### Activity
Look through the data below and output, unchanged, every line from the one holding "HC proline 99 to leucine, in" through the one holding "HC tyrosine 33 to arginine, with", inclusive. Skip the pictures.

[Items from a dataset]
::::::::

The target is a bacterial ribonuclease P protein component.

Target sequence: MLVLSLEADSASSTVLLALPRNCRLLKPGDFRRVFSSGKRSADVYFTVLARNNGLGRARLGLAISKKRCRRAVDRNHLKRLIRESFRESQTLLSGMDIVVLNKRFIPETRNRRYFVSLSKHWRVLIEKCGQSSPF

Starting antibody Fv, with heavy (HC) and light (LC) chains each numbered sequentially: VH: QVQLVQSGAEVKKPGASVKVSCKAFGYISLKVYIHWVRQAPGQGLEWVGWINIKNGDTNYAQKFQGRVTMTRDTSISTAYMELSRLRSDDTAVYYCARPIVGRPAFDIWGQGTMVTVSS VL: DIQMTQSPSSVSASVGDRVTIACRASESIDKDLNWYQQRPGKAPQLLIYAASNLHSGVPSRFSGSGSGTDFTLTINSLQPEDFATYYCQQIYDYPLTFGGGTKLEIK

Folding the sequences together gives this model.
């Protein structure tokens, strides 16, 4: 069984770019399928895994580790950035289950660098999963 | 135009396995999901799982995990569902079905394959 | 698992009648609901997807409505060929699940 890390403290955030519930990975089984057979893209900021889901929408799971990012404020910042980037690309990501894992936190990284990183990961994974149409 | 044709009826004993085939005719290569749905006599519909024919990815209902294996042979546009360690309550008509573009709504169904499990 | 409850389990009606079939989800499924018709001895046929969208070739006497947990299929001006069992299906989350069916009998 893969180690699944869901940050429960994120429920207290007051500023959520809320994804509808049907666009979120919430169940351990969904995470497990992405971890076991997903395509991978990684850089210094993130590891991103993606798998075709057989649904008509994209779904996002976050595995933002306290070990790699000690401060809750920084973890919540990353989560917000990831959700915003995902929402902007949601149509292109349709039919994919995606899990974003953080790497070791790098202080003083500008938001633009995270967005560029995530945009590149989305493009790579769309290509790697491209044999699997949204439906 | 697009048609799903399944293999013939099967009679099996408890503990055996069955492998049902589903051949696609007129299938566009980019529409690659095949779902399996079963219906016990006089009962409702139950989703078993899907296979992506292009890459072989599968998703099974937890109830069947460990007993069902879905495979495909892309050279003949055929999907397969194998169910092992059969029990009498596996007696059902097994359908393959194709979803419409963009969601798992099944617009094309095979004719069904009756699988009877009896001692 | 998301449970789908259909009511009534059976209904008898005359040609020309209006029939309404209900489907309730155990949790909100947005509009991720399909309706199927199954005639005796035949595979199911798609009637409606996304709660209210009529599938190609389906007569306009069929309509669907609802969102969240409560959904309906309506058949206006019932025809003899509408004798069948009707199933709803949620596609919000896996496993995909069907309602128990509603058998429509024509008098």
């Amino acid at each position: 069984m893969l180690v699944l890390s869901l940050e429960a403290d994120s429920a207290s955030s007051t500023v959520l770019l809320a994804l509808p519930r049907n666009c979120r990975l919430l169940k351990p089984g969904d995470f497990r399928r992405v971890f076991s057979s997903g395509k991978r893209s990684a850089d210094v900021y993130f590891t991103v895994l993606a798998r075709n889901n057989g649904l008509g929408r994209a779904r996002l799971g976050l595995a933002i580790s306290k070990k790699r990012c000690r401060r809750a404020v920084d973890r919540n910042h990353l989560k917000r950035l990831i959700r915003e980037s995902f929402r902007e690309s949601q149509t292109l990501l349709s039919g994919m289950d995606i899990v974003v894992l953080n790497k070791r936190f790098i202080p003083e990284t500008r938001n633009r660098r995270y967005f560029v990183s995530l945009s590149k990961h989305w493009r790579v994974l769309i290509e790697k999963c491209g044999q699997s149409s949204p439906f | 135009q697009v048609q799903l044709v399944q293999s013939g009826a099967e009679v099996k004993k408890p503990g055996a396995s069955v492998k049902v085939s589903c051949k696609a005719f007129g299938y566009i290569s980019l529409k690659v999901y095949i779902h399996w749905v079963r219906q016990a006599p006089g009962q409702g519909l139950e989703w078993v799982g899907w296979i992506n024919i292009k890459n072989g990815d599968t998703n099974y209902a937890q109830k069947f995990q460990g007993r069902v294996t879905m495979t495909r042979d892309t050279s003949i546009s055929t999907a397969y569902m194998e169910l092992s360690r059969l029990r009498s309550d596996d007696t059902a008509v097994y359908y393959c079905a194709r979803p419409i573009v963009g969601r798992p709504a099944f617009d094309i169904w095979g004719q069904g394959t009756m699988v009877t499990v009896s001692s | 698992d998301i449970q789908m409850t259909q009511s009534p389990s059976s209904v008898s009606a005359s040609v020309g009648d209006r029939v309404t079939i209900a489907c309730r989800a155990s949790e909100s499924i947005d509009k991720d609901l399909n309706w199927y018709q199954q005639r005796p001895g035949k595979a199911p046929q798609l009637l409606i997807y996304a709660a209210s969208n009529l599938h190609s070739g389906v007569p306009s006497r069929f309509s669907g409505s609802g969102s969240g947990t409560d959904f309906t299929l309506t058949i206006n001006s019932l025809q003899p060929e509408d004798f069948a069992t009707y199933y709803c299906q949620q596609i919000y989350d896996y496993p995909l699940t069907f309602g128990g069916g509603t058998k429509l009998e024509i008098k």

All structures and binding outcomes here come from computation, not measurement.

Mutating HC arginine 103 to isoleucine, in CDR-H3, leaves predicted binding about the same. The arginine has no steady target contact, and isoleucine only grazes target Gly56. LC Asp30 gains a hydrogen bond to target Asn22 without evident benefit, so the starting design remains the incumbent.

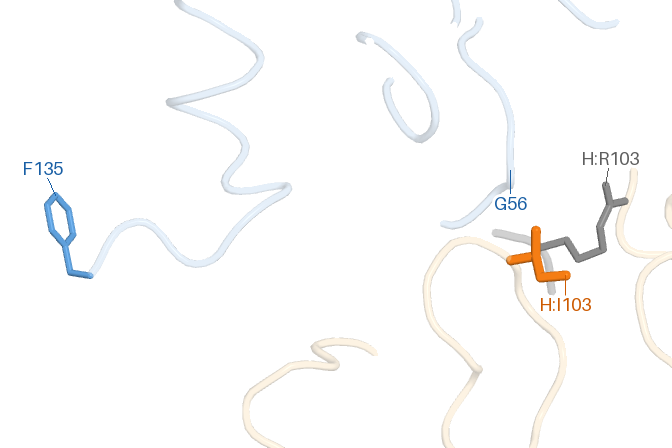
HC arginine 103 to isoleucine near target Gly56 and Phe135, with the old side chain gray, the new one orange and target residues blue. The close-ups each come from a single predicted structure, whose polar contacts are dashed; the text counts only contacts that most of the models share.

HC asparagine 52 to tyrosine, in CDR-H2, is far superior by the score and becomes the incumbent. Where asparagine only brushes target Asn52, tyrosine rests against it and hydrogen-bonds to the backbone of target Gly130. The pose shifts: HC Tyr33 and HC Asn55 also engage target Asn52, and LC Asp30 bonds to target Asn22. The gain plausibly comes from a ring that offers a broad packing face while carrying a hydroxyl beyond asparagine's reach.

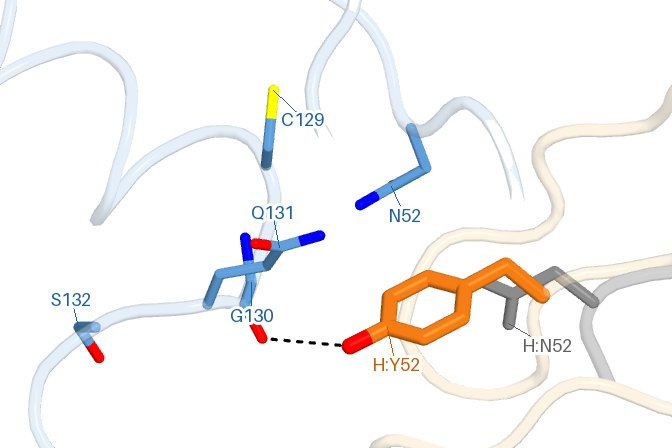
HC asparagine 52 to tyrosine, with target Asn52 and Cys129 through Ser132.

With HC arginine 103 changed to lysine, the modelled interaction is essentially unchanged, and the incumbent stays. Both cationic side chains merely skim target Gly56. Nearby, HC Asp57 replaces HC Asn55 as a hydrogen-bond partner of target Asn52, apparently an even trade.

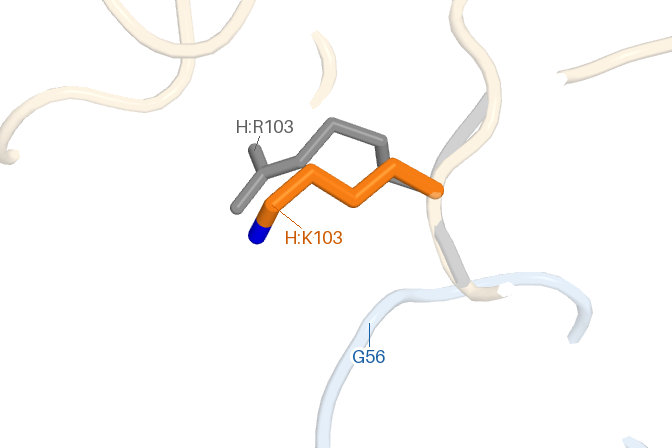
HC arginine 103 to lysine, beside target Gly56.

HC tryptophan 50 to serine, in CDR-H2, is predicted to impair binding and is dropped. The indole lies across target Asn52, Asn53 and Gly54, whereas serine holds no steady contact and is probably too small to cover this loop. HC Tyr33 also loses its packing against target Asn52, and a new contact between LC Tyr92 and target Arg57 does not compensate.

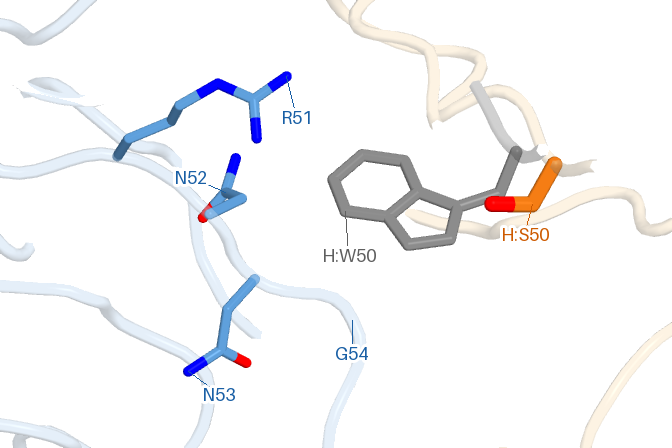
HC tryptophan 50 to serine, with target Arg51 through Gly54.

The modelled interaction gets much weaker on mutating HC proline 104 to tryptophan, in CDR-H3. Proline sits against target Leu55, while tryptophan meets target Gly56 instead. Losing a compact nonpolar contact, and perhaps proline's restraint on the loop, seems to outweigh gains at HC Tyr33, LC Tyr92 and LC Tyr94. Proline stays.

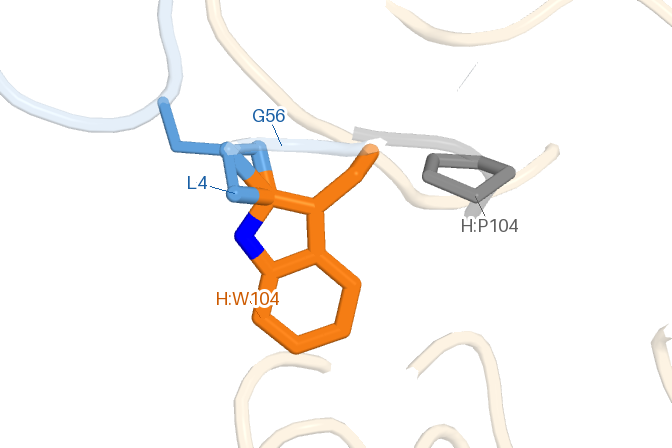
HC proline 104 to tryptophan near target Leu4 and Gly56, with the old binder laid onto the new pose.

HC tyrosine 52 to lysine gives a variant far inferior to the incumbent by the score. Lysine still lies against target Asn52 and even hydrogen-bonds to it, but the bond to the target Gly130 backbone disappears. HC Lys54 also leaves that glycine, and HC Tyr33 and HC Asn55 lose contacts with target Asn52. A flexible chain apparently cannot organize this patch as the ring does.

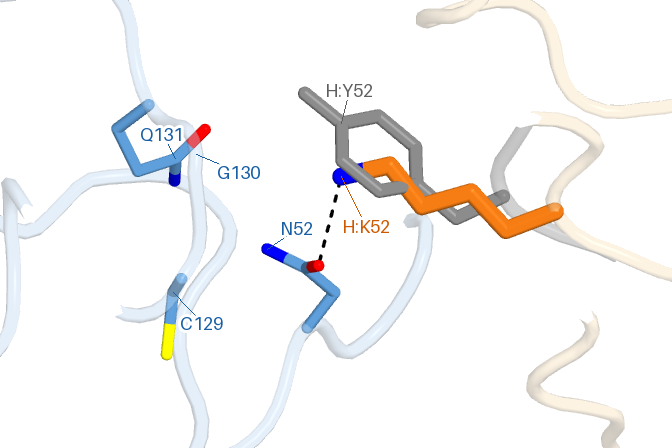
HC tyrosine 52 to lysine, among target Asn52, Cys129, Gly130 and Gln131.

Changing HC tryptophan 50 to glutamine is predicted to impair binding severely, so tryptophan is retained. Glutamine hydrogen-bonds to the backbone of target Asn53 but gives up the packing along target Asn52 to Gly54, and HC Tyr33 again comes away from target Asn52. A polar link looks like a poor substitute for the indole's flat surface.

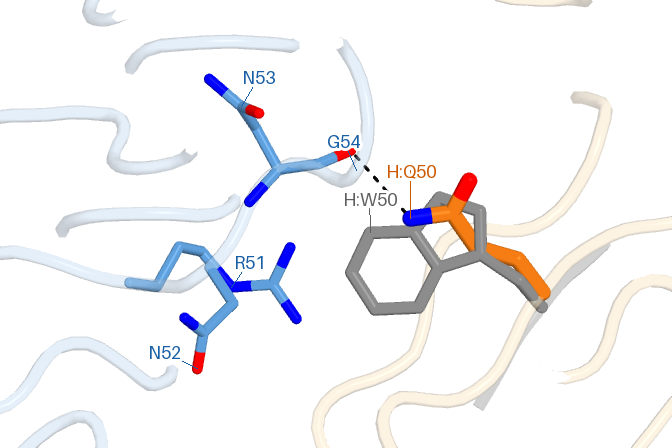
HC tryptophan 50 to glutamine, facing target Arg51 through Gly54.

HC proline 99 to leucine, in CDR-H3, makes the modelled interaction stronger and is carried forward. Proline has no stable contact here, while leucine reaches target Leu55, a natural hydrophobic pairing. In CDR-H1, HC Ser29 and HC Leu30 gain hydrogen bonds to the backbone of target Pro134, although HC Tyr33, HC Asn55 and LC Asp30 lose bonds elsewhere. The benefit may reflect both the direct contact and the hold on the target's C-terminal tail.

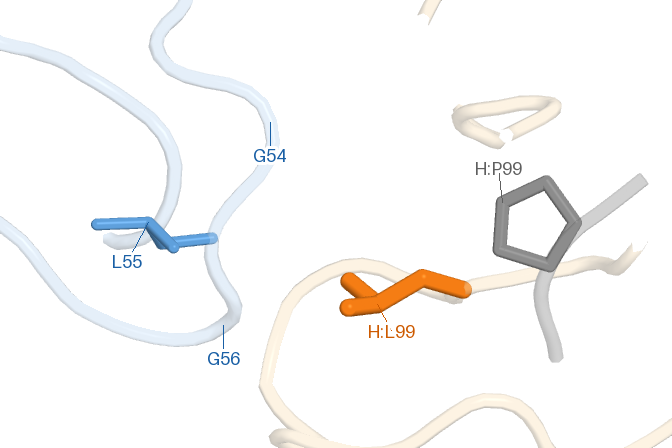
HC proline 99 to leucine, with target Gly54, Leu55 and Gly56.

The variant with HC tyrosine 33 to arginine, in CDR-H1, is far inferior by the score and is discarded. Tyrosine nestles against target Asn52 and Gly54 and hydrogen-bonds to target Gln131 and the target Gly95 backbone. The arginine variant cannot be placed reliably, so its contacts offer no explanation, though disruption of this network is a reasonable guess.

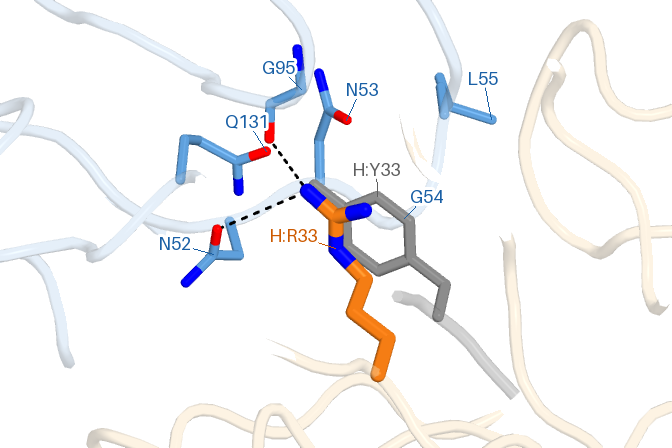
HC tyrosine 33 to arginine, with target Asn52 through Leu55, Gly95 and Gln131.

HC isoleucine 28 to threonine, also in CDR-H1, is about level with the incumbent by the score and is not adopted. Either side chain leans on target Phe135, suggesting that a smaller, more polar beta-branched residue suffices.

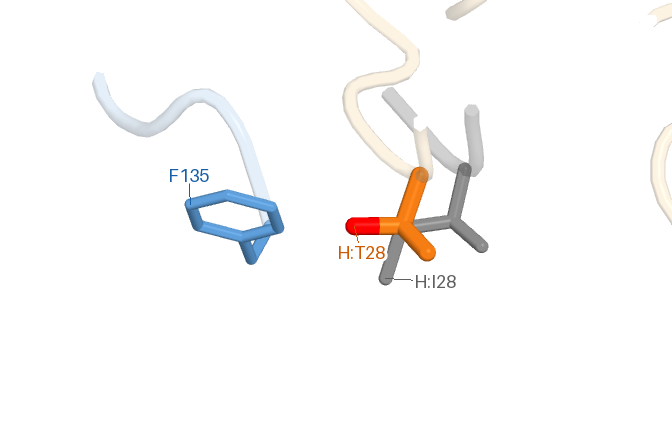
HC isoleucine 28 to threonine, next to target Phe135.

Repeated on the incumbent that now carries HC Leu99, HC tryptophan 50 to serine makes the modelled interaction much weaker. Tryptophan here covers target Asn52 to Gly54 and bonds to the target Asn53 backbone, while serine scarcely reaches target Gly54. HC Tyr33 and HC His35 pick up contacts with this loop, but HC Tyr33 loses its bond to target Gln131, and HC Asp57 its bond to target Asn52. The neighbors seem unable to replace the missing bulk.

::::::::

### Answer box
HC proline 99 to leucine, in CDR-H3, makes the modelled interaction stronger and is carried forward. Proline has no stable contact here, while leucine reaches target Leu55, a natural hydrophobic pairing. In CDR-H1, HC Ser29 and HC Leu30 gain hydrogen bonds to the backbone of target Pro134, although HC Tyr33, HC Asn55 and LC Asp30 lose bonds elsewhere. The benefit may reflect both the direct contact and the hold on the target's C-terminal tail.

HC proline 99 to leucine, with target Gly54, Leu55 and Gly56.

The variant with HC tyrosine 33 to arginine, in CDR-H1, is far inferior by the score and is discarded. Tyrosine nestles against target Asn52 and Gly54 and hydrogen-bonds to target Gln131 and the target Gly95 backbone. The arginine variant cannot be placed reliably, so its contacts offer no explanation, though disruption of this network is a reasonable guess.

HC tyrosine 33 to arginine, with target Asn52 through Leu55, Gly95 and Gln131.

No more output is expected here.